• _EXCERPTED RECORDS_
######

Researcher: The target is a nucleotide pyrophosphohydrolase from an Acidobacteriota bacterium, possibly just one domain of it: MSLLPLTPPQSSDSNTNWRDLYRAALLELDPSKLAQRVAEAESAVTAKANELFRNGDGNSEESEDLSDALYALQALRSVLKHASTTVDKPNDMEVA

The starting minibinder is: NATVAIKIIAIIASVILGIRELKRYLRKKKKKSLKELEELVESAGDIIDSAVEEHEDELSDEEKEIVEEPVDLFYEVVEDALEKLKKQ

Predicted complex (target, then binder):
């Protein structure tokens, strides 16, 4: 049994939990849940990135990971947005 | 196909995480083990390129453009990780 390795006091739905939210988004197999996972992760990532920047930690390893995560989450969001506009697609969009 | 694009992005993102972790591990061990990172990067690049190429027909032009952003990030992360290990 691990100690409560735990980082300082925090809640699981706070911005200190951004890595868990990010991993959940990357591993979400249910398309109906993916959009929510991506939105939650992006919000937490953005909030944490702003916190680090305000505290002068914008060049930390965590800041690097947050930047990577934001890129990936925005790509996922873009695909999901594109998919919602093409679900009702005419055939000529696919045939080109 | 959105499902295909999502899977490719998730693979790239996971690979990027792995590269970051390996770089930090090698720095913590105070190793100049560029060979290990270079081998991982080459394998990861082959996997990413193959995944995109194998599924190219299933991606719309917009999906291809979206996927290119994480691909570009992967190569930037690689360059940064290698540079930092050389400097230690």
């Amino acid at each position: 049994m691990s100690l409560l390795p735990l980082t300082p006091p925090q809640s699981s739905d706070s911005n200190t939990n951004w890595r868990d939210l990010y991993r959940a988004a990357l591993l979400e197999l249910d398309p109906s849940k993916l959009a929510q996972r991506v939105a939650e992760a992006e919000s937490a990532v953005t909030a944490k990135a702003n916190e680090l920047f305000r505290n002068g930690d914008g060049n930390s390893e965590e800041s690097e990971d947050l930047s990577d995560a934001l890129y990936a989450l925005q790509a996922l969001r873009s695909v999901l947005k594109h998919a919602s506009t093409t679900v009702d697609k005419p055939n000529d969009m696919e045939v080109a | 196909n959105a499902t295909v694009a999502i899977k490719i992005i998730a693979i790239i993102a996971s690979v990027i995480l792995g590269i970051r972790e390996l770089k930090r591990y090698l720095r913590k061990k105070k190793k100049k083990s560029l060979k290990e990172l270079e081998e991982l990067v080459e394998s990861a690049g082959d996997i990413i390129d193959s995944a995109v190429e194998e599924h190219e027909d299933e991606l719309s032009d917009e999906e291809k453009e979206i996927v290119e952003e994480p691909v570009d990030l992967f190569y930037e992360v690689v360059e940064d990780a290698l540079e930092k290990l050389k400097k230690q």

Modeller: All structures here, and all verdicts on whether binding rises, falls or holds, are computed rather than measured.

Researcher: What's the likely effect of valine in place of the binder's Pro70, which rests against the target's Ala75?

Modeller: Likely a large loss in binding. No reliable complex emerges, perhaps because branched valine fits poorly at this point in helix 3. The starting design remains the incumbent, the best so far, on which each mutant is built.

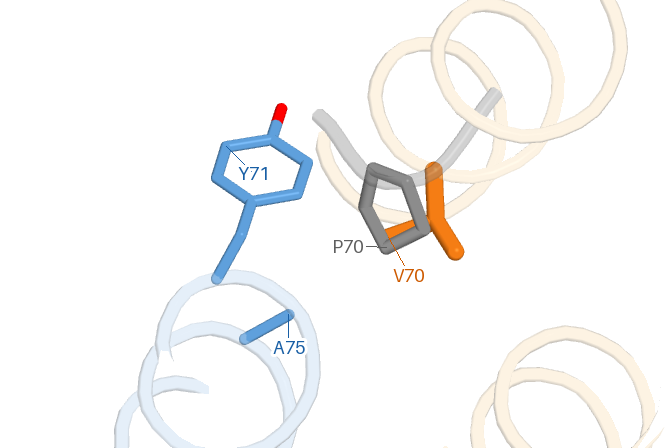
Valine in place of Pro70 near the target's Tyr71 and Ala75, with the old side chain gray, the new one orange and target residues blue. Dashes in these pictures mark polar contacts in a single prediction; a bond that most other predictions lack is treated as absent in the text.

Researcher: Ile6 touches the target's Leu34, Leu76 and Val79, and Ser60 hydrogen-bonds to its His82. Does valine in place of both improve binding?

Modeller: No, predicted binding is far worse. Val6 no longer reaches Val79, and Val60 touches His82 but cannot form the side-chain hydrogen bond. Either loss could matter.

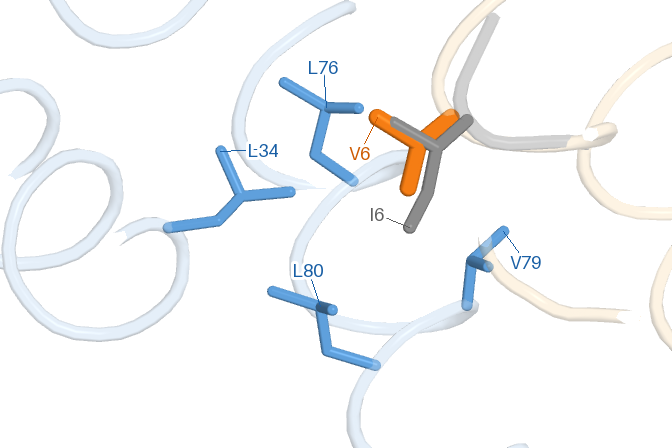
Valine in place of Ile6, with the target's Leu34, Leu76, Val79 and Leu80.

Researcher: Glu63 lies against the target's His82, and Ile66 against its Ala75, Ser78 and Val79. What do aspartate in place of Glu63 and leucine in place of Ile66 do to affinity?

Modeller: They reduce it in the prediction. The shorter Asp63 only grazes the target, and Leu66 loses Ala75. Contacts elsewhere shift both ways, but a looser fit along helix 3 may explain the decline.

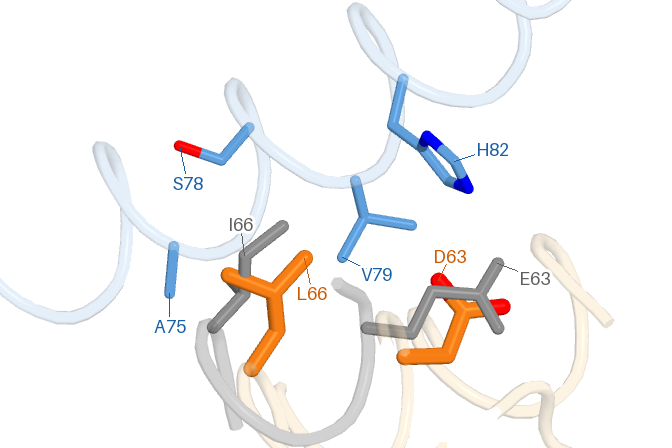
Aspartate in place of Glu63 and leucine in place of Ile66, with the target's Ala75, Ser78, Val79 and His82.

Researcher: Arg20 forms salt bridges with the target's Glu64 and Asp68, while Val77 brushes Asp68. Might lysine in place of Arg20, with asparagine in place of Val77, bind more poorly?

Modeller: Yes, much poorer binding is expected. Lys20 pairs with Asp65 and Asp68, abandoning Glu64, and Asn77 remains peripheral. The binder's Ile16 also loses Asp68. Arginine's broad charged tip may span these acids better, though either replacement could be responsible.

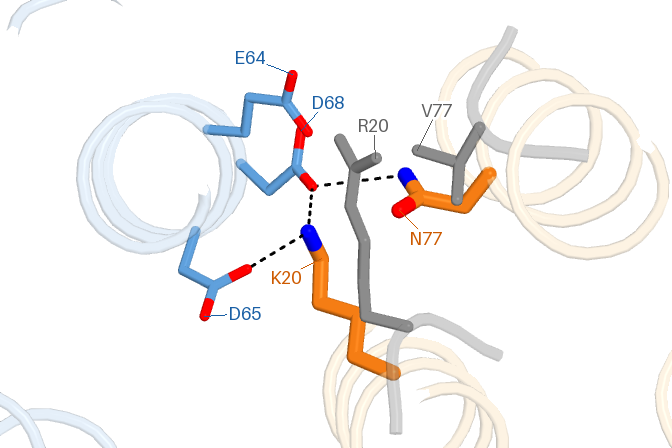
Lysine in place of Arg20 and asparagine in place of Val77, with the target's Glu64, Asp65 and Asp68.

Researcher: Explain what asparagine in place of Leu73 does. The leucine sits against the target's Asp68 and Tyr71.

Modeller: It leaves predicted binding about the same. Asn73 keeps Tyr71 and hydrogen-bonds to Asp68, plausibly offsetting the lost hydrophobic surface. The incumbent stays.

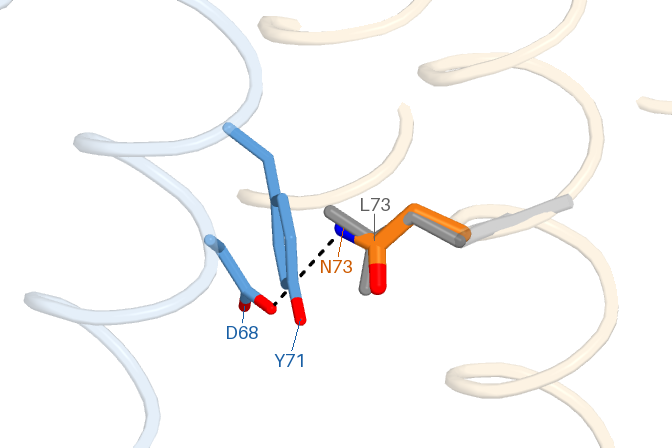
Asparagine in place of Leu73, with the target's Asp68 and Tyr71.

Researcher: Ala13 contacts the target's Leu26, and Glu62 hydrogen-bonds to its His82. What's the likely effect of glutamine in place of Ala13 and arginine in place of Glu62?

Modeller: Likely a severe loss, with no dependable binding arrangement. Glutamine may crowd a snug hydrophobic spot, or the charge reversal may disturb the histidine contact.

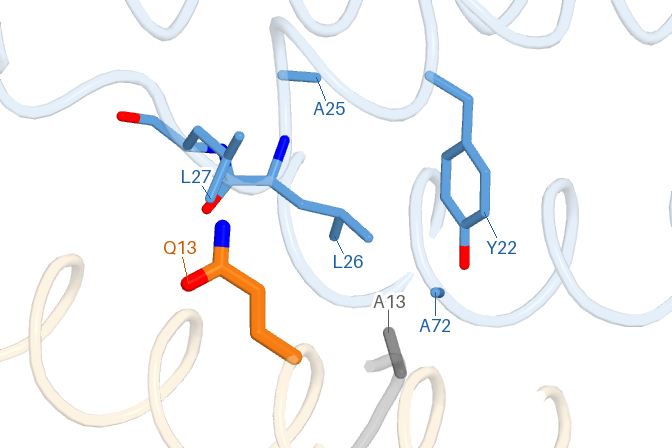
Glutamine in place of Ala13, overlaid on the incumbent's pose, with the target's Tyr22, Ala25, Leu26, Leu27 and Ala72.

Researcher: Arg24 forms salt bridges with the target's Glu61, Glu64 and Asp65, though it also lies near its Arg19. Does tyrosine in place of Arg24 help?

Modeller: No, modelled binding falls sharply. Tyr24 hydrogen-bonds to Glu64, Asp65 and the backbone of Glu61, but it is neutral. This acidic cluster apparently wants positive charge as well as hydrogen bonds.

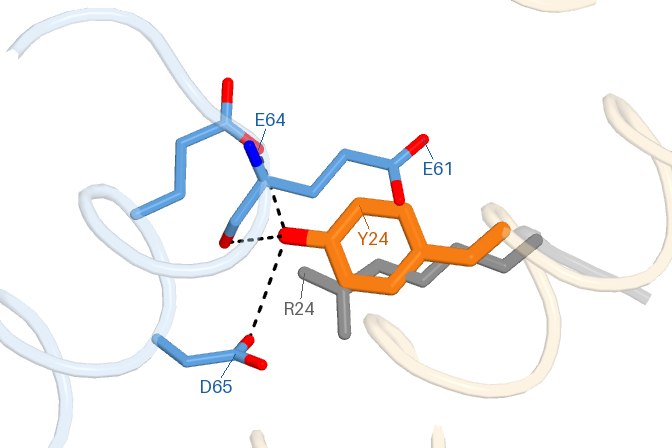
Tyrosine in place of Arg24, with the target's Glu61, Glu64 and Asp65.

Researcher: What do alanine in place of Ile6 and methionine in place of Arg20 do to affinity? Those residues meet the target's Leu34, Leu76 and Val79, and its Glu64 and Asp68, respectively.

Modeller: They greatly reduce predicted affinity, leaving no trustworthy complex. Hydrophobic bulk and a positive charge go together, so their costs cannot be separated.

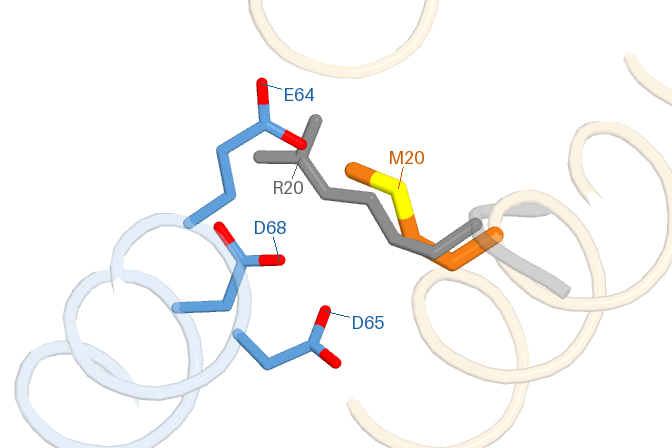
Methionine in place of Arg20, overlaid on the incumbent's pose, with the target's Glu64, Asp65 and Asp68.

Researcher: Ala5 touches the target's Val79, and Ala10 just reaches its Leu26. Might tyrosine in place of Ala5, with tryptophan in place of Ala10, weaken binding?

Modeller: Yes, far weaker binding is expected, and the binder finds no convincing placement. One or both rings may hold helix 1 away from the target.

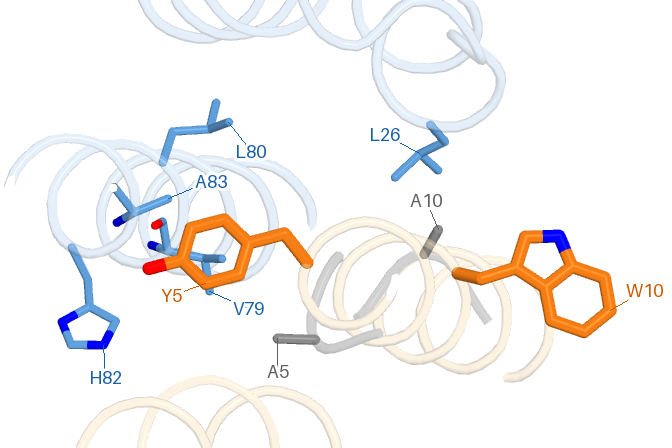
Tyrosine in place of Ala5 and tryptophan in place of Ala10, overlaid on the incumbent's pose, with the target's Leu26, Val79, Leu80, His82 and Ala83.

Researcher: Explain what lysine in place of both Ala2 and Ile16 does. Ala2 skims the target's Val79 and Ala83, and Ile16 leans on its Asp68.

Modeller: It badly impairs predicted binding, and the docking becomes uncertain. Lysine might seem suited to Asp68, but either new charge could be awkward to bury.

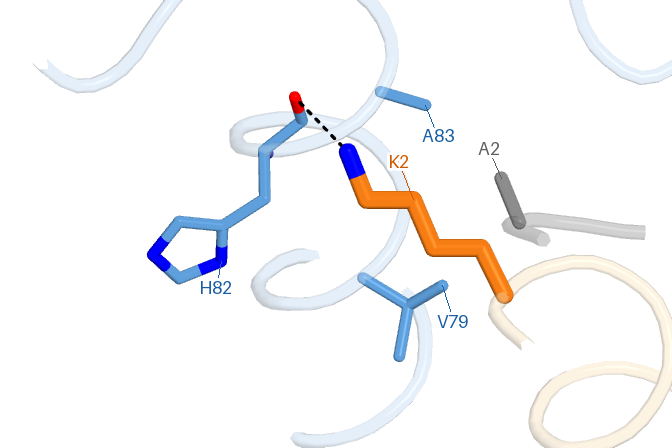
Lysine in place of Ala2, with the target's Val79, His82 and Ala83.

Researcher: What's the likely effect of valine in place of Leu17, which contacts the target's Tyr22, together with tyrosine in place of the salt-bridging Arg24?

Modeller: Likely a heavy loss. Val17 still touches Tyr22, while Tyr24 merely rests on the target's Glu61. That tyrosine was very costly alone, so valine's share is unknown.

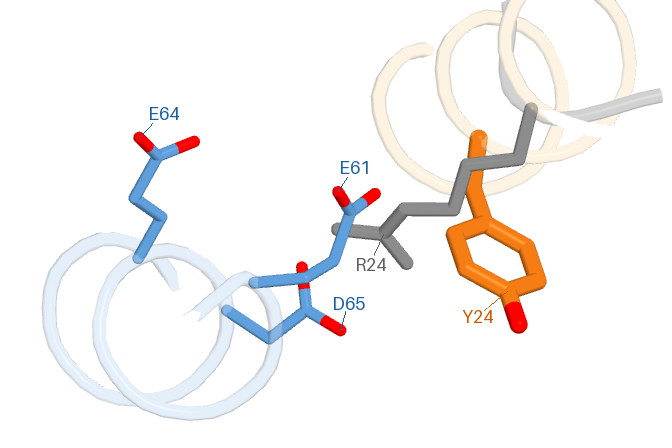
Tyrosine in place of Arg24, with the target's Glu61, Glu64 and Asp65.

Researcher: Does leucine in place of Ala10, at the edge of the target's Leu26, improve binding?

######

With images excluded, write the records above out again exactly.

Researcher: The target is a nucleotide pyrophosphohydrolase from an Acidobacteriota bacterium, possibly just one domain of it: MSLLPLTPPQSSDSNTNWRDLYRAALLELDPSKLAQRVAEAESAVTAKANELFRNGDGNSEESEDLSDALYALQALRSVLKHASTTVDKPNDMEVA

The starting minibinder is: NATVAIKIIAIIASVILGIRELKRYLRKKKKKSLKELEELVESAGDIIDSAVEEHEDELSDEEKEIVEEPVDLFYEVVEDALEKLKKQ

Predicted complex (target, then binder):
């Protein structure tokens, strides 16, 4: 049994939990849940990135990971947005 | 196909995480083990390129453009990780 390795006091739905939210988004197999996972992760990532920047930690390893995560989450969001506009697609969009 | 694009992005993102972790591990061990990172990067690049190429027909032009952003990030992360290990 691990100690409560735990980082300082925090809640699981706070911005200190951004890595868990990010991993959940990357591993979400249910398309109906993916959009929510991506939105939650992006919000937490953005909030944490702003916190680090305000505290002068914008060049930390965590800041690097947050930047990577934001890129990936925005790509996922873009695909999901594109998919919602093409679900009702005419055939000529696919045939080109 | 959105499902295909999502899977490719998730693979790239996971690979990027792995590269970051390996770089930090090698720095913590105070190793100049560029060979290990270079081998991982080459394998990861082959996997990413193959995944995109194998599924190219299933991606719309917009999906291809979206996927290119994480691909570009992967190569930037690689360059940064290698540079930092050389400097230690």
């Amino acid at each position: 049994m691990s100690l409560l390795p735990l980082t300082p006091p925090q809640s699981s739905d706070s911005n200190t939990n951004w890595r868990d939210l990010y991993r959940a988004a990357l591993l979400e197999l249910d398309p109906s849940k993916l959009a929510q996972r991506v939105a939650e992760a992006e919000s937490a990532v953005t909030a944490k990135a702003n916190e680090l920047f305000r505290n002068g930690d914008g060049n930390s390893e965590e800041s690097e990971d947050l930047s990577d995560a934001l890129y990936a989450l925005q790509a996922l969001r873009s695909v999901l947005k594109h998919a919602s506009t093409t679900v009702d697609k005419p055939n000529d969009m696919e045939v080109a | 196909n959105a499902t295909v694009a999502i899977k490719i992005i998730a693979i790239i993102a996971s690979v990027i995480l792995g590269i970051r972790e390996l770089k930090r591990y090698l720095r913590k061990k105070k190793k100049k083990s560029l060979k290990e990172l270079e081998e991982l990067v080459e394998s990861a690049g082959d996997i990413i390129d193959s995944a995109v190429e194998e599924h190219e027909d299933e991606l719309s032009d917009e999906e291809k453009e979206i996927v290119e952003e994480p691909v570009d990030l992967f190569y930037e992360v690689v360059e940064d990780a290698l540079e930092k290990l050389k400097k230690q």

Modeller: All structures here, and all verdicts on whether binding rises, falls or holds, are computed rather than measured.

Researcher: What's the likely effect of valine in place of the binder's Pro70, which rests against the target's Ala75?

Modeller: Likely a large loss in binding. No reliable complex emerges, perhaps because branched valine fits poorly at this point in helix 3. The starting design remains the incumbent, the best so far, on which each mutant is built.

Valine in place of Pro70 near the target's Tyr71 and Ala75, with the old side chain gray, the new one orange and target residues blue. Dashes in these pictures mark polar contacts in a single prediction; a bond that most other predictions lack is treated as absent in the text.

Researcher: Ile6 touches the target's Leu34, Leu76 and Val79, and Ser60 hydrogen-bonds to its His82. Does valine in place of both improve binding?

Modeller: No, predicted binding is far worse. Val6 no longer reaches Val79, and Val60 touches His82 but cannot form the side-chain hydrogen bond. Either loss could matter.

Valine in place of Ile6, with the target's Leu34, Leu76, Val79 and Leu80.

Researcher: Glu63 lies against the target's His82, and Ile66 against its Ala75, Ser78 and Val79. What do aspartate in place of Glu63 and leucine in place of Ile66 do to affinity?

Modeller: They reduce it in the prediction. The shorter Asp63 only grazes the target, and Leu66 loses Ala75. Contacts elsewhere shift both ways, but a looser fit along helix 3 may explain the decline.

Aspartate in place of Glu63 and leucine in place of Ile66, with the target's Ala75, Ser78, Val79 and His82.

Researcher: Arg20 forms salt bridges with the target's Glu64 and Asp68, while Val77 brushes Asp68. Might lysine in place of Arg20, with asparagine in place of Val77, bind more poorly?

Modeller: Yes, much poorer binding is expected. Lys20 pairs with Asp65 and Asp68, abandoning Glu64, and Asn77 remains peripheral. The binder's Ile16 also loses Asp68. Arginine's broad charged tip may span these acids better, though either replacement could be responsible.

Lysine in place of Arg20 and asparagine in place of Val77, with the target's Glu64, Asp65 and Asp68.

Researcher: Explain what asparagine in place of Leu73 does. The leucine sits against the target's Asp68 and Tyr71.

Modeller: It leaves predicted binding about the same. Asn73 keeps Tyr71 and hydrogen-bonds to Asp68, plausibly offsetting the lost hydrophobic surface. The incumbent stays.

Asparagine in place of Leu73, with the target's Asp68 and Tyr71.

Researcher: Ala13 contacts the target's Leu26, and Glu62 hydrogen-bonds to its His82. What's the likely effect of glutamine in place of Ala13 and arginine in place of Glu62?

Modeller: Likely a severe loss, with no dependable binding arrangement. Glutamine may crowd a snug hydrophobic spot, or the charge reversal may disturb the histidine contact.

Glutamine in place of Ala13, overlaid on the incumbent's pose, with the target's Tyr22, Ala25, Leu26, Leu27 and Ala72.

Researcher: Arg24 forms salt bridges with the target's Glu61, Glu64 and Asp65, though it also lies near its Arg19. Does tyrosine in place of Arg24 help?

Modeller: No, modelled binding falls sharply. Tyr24 hydrogen-bonds to Glu64, Asp65 and the backbone of Glu61, but it is neutral. This acidic cluster apparently wants positive charge as well as hydrogen bonds.

Tyrosine in place of Arg24, with the target's Glu61, Glu64 and Asp65.

Researcher: What do alanine in place of Ile6 and methionine in place of Arg20 do to affinity? Those residues meet the target's Leu34, Leu76 and Val79, and its Glu64 and Asp68, respectively.

Modeller: They greatly reduce predicted affinity, leaving no trustworthy complex. Hydrophobic bulk and a positive charge go together, so their costs cannot be separated.

Methionine in place of Arg20, overlaid on the incumbent's pose, with the target's Glu64, Asp65 and Asp68.

Researcher: Ala5 touches the target's Val79, and Ala10 just reaches its Leu26. Might tyrosine in place of Ala5, with tryptophan in place of Ala10, weaken binding?

Modeller: Yes, far weaker binding is expected, and the binder finds no convincing placement. One or both rings may hold helix 1 away from the target.

Tyrosine in place of Ala5 and tryptophan in place of Ala10, overlaid on the incumbent's pose, with the target's Leu26, Val79, Leu80, His82 and Ala83.

Researcher: Explain what lysine in place of both Ala2 and Ile16 does. Ala2 skims the target's Val79 and Ala83, and Ile16 leans on its Asp68.

Modeller: It badly impairs predicted binding, and the docking becomes uncertain. Lysine might seem suited to Asp68, but either new charge could be awkward to bury.

Lysine in place of Ala2, with the target's Val79, His82 and Ala83.

Researcher: What's the likely effect of valine in place of Leu17, which contacts the target's Tyr22, together with tyrosine in place of the salt-bridging Arg24?

Modeller: Likely a heavy loss. Val17 still touches Tyr22, while Tyr24 merely rests on the target's Glu61. That tyrosine was very costly alone, so valine's share is unknown.

Tyrosine in place of Arg24, with the target's Glu61, Glu64 and Asp65.

Researcher: Does leucine in place of Ala10, at the edge of the target's Leu26, improve binding?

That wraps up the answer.